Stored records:

______

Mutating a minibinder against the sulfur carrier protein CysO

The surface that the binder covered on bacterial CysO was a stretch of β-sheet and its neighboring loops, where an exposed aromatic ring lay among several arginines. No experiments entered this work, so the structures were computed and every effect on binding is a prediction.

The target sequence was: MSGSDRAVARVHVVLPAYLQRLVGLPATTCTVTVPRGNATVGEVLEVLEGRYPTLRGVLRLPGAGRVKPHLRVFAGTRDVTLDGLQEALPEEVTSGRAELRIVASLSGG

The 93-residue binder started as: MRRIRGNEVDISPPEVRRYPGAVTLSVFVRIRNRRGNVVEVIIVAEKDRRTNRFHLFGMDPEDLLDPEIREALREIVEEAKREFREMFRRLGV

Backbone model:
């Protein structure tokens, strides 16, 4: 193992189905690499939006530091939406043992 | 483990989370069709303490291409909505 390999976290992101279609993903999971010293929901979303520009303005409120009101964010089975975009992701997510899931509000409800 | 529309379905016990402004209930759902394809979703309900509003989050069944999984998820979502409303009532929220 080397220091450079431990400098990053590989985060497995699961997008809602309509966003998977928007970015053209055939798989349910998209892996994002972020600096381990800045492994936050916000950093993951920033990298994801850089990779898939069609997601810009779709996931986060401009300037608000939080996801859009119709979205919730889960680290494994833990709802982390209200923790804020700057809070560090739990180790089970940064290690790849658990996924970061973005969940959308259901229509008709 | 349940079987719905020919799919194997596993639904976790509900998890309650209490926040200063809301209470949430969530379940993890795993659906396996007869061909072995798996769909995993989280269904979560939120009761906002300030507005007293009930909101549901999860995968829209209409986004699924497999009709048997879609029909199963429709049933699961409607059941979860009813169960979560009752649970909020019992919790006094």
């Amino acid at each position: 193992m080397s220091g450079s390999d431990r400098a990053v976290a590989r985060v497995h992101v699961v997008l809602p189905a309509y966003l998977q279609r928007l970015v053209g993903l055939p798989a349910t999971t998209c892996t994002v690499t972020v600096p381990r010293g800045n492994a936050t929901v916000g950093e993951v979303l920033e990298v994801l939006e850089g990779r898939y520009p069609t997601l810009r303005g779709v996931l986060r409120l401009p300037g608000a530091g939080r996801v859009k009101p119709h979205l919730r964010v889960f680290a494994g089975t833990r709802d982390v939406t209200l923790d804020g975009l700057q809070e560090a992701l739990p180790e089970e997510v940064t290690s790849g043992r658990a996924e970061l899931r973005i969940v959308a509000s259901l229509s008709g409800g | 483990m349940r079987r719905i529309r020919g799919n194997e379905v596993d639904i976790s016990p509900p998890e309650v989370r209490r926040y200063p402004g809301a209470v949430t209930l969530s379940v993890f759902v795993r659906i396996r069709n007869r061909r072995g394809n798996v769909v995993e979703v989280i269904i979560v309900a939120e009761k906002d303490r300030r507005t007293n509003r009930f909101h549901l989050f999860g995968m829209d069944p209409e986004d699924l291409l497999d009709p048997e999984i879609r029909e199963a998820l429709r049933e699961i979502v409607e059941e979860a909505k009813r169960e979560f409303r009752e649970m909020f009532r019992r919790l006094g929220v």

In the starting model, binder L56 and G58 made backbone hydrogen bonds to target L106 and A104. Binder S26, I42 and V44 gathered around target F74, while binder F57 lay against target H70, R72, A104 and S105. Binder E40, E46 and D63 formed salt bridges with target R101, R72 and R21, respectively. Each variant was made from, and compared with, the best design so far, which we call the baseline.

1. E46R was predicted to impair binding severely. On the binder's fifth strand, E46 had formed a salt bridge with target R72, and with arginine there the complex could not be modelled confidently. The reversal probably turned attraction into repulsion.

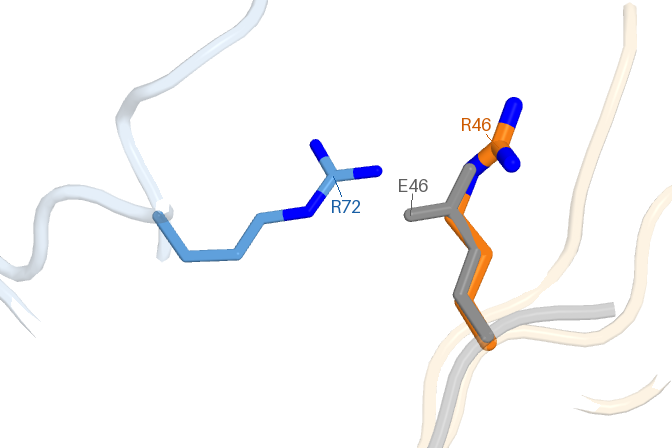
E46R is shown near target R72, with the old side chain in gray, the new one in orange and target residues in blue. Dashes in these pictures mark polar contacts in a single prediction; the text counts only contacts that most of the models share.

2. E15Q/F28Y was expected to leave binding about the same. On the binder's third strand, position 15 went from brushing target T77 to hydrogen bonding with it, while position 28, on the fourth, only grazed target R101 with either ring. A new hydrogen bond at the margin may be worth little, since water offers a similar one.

______

▶ **PROBLEM**
Return each line among the entries that holds the word "salt".

▶ **SOLUTION FOR THIS PROBLEM**
In the starting model, binder L56 and G58 made backbone hydrogen bonds to target L106 and A104. Binder S26, I42 and V44 gathered around target F74, while binder F57 lay against target H70, R72, A104 and S105. Binder E40, E46 and D63 formed salt bridges with target R101, R72 and R21, respectively. Each variant was made from, and compared with, the best design so far, which we call the baseline.
1. E46R was predicted to impair binding severely. On the binder's fifth strand, E46 had formed a salt bridge with target R72, and with arginine there the complex could not be modelled confidently. The reversal probably turned attraction into repulsion.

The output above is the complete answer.